_WHAT YOU HAVE TO DO_:
Within the entries below, please retype exactly the lines starting with the line that has "Analyst: It is predicted" and going on through the line that has "K107R+G109L, with target", but not the pictures.

_PROVIDED MATERIAL_:

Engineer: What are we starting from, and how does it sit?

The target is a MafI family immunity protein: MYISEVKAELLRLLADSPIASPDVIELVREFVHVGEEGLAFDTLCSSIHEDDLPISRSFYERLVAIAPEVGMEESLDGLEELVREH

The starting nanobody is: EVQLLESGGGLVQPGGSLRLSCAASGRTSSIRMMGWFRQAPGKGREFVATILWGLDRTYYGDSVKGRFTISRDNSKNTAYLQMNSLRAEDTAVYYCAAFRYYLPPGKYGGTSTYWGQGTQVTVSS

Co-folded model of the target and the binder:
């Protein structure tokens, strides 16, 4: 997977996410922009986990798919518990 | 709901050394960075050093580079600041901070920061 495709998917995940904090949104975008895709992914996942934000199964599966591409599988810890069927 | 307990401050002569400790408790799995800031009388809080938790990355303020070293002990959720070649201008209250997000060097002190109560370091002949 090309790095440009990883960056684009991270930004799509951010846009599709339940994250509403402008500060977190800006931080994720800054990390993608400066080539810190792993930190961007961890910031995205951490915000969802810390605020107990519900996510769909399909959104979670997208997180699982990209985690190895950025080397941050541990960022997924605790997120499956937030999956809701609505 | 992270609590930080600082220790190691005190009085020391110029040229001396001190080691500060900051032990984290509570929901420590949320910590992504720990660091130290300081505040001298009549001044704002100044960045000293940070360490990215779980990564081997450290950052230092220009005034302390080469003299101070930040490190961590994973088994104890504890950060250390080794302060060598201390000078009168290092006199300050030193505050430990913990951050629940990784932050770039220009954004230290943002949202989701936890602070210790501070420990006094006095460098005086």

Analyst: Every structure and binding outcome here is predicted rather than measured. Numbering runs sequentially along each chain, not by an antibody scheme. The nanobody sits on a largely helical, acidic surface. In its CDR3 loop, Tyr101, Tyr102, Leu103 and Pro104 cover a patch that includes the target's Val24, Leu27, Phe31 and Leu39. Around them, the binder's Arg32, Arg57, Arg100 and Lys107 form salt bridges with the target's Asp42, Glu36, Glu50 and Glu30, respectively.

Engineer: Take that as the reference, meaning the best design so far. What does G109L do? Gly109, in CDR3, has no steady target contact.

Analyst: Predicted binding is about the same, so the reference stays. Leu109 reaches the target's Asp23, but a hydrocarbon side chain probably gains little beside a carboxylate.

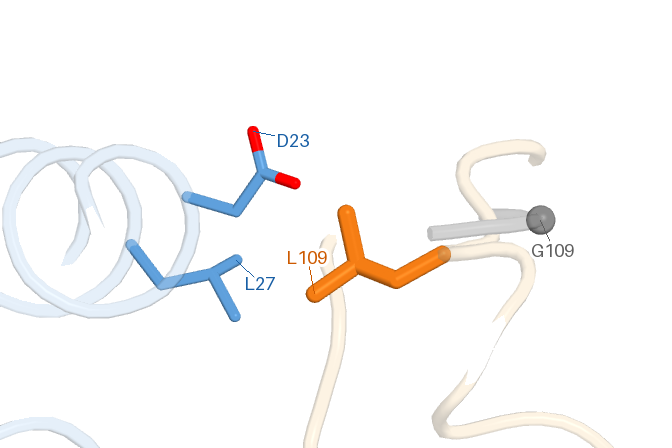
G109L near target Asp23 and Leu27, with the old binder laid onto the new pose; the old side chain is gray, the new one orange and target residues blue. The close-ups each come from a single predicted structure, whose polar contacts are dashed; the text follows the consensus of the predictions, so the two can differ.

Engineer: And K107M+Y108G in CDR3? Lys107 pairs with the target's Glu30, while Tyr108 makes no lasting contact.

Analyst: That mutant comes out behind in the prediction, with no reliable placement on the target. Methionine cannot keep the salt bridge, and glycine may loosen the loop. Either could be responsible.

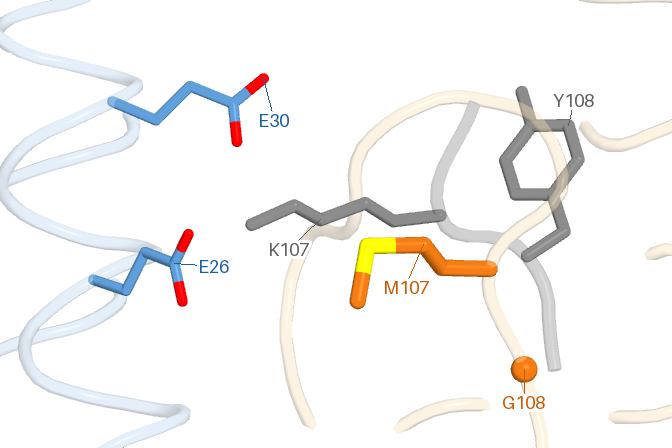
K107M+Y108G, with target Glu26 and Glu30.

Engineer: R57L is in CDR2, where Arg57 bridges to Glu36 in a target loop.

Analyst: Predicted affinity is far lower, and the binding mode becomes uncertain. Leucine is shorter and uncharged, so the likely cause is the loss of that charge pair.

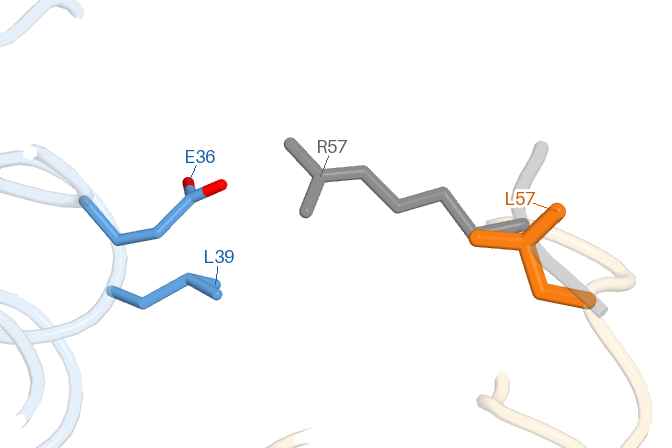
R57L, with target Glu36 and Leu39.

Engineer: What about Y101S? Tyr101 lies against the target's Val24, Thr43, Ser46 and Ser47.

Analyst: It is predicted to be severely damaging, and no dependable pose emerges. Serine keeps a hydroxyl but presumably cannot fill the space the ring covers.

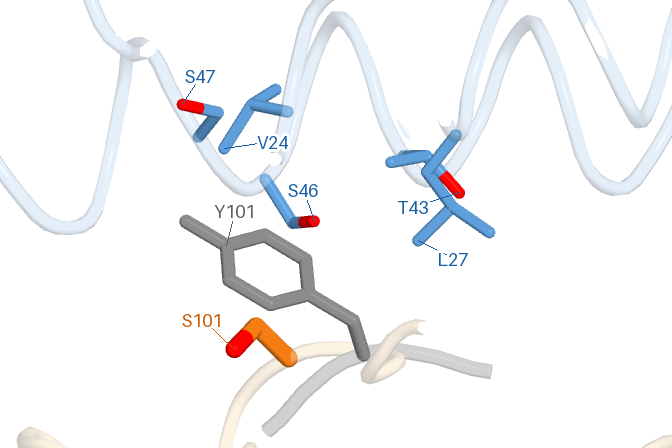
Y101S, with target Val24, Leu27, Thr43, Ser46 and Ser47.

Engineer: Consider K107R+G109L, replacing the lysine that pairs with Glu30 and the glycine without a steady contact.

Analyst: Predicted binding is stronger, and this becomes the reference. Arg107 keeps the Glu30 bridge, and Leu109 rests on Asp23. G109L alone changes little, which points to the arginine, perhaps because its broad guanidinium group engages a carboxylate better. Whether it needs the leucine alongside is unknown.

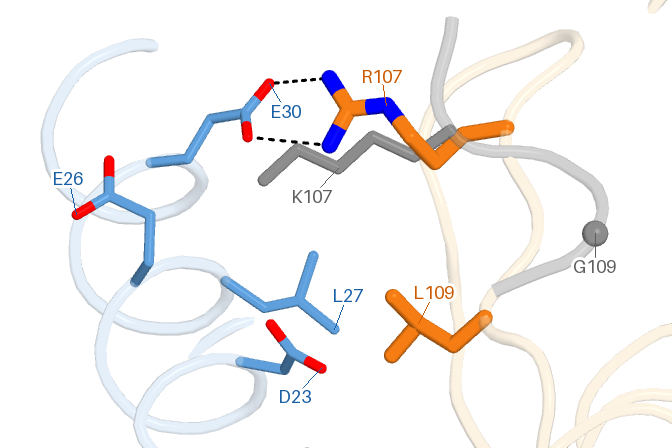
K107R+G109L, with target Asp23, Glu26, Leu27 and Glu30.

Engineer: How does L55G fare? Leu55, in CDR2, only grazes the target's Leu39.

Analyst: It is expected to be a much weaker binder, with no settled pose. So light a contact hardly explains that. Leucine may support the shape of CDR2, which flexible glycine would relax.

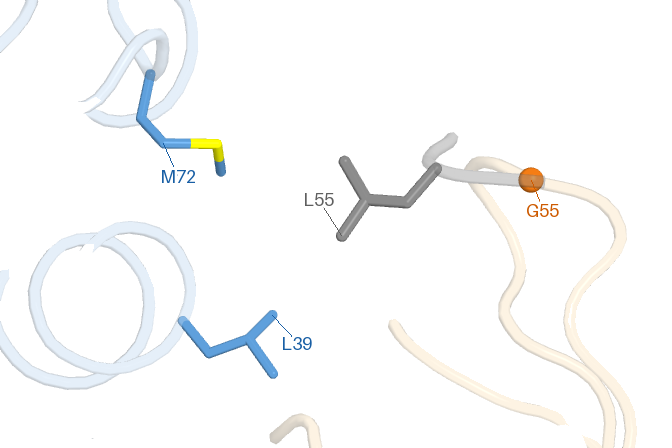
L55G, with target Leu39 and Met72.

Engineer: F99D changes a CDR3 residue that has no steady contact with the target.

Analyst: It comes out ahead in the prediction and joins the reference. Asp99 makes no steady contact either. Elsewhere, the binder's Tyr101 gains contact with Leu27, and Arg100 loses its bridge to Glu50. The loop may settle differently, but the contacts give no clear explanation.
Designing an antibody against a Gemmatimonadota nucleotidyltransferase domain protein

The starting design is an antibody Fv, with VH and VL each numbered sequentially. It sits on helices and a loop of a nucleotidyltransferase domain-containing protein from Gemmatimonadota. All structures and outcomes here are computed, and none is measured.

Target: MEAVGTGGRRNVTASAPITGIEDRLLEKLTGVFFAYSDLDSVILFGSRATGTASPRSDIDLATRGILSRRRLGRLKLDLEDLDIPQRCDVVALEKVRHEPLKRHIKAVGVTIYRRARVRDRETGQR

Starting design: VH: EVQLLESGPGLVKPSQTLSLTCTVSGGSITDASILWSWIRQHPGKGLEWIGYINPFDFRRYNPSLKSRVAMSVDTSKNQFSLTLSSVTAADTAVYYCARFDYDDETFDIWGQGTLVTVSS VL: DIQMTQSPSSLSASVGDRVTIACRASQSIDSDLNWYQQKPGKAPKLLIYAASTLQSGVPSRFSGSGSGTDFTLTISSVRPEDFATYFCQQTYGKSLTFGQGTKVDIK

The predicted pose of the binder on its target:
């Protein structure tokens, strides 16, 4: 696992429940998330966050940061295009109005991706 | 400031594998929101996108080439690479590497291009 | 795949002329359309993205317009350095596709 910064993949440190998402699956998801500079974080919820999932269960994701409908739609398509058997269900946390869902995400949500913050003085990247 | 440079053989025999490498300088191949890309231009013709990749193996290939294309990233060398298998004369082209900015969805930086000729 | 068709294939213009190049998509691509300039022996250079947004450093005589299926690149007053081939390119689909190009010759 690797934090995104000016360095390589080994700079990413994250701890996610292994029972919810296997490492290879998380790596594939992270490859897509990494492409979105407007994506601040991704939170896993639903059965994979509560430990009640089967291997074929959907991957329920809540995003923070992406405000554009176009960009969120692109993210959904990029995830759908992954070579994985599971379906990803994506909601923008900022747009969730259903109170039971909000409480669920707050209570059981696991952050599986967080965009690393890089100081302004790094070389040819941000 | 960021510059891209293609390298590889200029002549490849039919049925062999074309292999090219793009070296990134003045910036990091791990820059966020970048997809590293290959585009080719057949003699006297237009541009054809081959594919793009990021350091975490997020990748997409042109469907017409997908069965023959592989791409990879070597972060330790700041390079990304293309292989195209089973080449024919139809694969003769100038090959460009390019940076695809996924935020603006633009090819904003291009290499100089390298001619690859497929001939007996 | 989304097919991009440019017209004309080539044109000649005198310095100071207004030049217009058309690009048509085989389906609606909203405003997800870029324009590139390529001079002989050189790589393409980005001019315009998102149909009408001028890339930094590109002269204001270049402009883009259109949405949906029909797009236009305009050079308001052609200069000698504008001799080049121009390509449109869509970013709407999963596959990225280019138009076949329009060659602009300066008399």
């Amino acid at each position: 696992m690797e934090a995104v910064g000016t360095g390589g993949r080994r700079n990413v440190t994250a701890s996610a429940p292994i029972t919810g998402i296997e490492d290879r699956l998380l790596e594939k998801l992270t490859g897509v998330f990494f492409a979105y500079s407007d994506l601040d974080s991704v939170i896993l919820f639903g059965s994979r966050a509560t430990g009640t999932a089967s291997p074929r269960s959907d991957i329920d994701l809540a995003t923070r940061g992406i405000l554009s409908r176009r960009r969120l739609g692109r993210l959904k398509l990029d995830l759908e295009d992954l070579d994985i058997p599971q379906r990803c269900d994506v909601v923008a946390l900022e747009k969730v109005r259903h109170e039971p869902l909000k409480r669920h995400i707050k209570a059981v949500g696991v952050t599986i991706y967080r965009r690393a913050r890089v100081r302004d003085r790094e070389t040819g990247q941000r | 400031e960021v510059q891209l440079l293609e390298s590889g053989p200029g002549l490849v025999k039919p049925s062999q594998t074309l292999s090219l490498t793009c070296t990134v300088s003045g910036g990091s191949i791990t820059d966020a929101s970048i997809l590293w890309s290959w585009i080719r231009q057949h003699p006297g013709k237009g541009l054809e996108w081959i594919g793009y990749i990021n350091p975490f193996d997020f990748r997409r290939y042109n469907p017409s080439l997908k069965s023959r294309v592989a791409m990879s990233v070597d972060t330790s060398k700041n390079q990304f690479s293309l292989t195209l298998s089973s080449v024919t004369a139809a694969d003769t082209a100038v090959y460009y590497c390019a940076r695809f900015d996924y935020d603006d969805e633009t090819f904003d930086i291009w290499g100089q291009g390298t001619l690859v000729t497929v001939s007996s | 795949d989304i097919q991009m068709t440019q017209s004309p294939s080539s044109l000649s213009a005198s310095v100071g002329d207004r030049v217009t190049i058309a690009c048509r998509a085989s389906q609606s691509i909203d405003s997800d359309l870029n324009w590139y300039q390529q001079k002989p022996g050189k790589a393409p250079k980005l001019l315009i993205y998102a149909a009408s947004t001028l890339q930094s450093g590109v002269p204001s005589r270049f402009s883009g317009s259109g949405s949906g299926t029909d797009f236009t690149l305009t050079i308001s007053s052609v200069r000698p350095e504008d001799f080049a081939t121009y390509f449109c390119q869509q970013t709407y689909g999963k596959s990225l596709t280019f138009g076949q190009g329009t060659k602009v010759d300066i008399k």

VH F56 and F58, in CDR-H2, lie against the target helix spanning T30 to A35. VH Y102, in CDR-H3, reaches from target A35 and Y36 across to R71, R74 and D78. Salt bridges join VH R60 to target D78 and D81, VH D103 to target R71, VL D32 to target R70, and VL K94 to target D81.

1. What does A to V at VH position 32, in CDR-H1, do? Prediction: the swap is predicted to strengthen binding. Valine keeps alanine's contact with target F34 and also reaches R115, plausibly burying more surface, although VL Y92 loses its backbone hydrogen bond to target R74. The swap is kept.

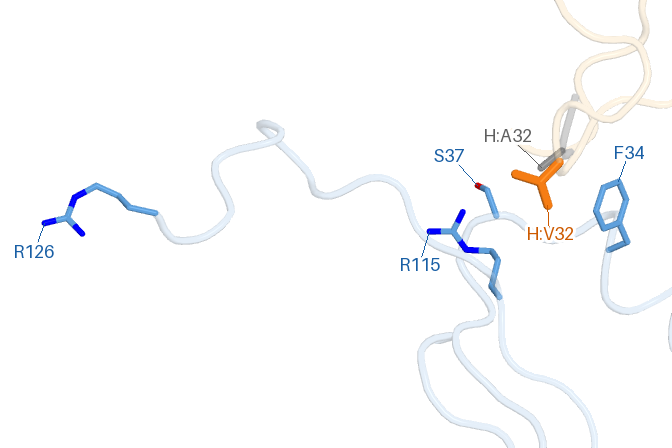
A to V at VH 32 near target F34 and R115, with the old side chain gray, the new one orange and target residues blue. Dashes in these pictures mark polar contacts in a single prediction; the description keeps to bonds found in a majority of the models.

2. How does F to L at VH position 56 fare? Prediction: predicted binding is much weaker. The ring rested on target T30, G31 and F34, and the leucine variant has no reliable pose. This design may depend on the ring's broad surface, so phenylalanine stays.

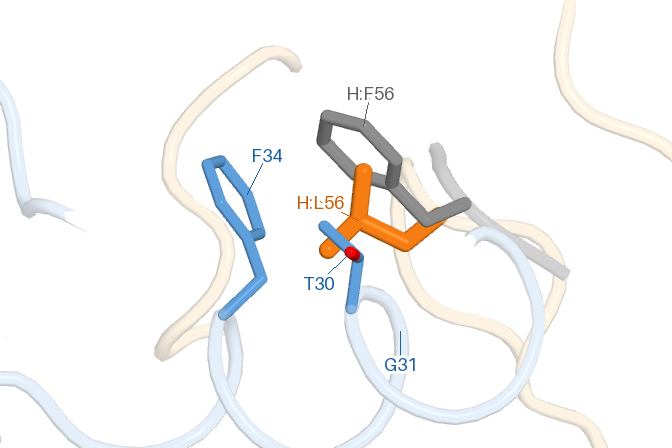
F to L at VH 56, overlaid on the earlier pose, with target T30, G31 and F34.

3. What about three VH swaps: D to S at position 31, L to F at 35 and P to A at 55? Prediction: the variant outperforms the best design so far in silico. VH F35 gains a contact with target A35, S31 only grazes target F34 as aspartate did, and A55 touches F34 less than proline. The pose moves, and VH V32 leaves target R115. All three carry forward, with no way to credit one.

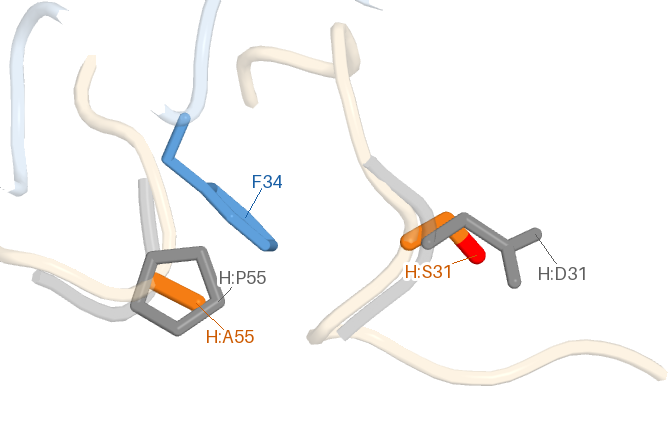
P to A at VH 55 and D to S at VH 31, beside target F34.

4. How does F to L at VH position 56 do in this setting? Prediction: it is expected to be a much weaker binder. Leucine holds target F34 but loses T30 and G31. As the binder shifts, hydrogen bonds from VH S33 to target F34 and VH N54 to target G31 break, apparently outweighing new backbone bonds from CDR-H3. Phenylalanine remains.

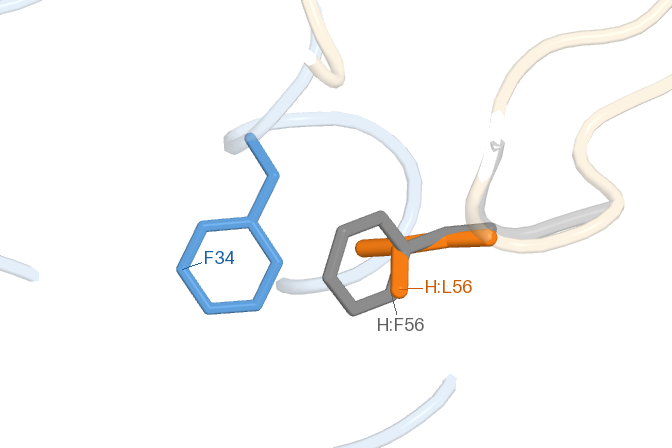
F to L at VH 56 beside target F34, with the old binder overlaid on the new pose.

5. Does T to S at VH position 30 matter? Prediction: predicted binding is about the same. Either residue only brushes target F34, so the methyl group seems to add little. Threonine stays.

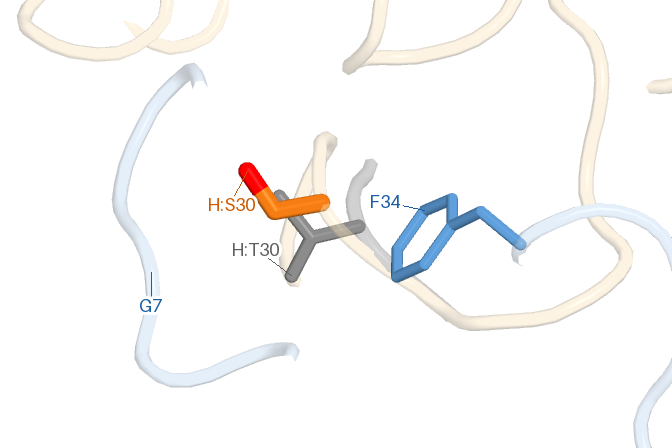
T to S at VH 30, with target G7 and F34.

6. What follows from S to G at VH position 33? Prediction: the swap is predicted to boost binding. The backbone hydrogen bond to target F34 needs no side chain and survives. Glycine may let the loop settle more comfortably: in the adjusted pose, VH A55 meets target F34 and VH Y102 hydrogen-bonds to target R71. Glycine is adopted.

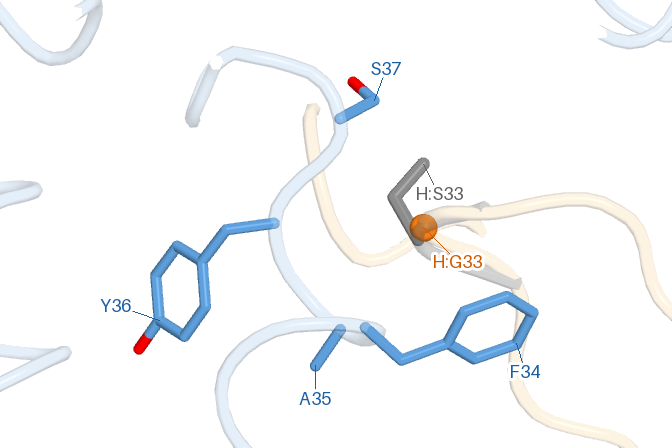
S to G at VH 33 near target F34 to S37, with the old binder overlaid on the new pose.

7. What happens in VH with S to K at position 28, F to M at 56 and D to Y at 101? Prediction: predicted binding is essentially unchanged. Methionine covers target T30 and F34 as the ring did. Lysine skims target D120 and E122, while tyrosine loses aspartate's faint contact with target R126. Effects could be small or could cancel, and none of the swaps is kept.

_RESPONSE_:
Analyst: It is predicted to be severely damaging, and no dependable pose emerges. Serine keeps a hydroxyl but presumably cannot fill the space the ring covers.

Y101S, with target Val24, Leu27, Thr43, Ser46 and Ser47.

Engineer: Consider K107R+G109L, replacing the lysine that pairs with Glu30 and the glycine without a steady contact.

Analyst: Predicted binding is stronger, and this becomes the reference. Arg107 keeps the Glu30 bridge, and Leu109 rests on Asp23. G109L alone changes little, which points to the arginine, perhaps because its broad guanidinium group engages a carboxylate better. Whether it needs the leucine alongside is unknown.

K107R+G109L, with target Asp23, Glu26, Leu27 and Glu30.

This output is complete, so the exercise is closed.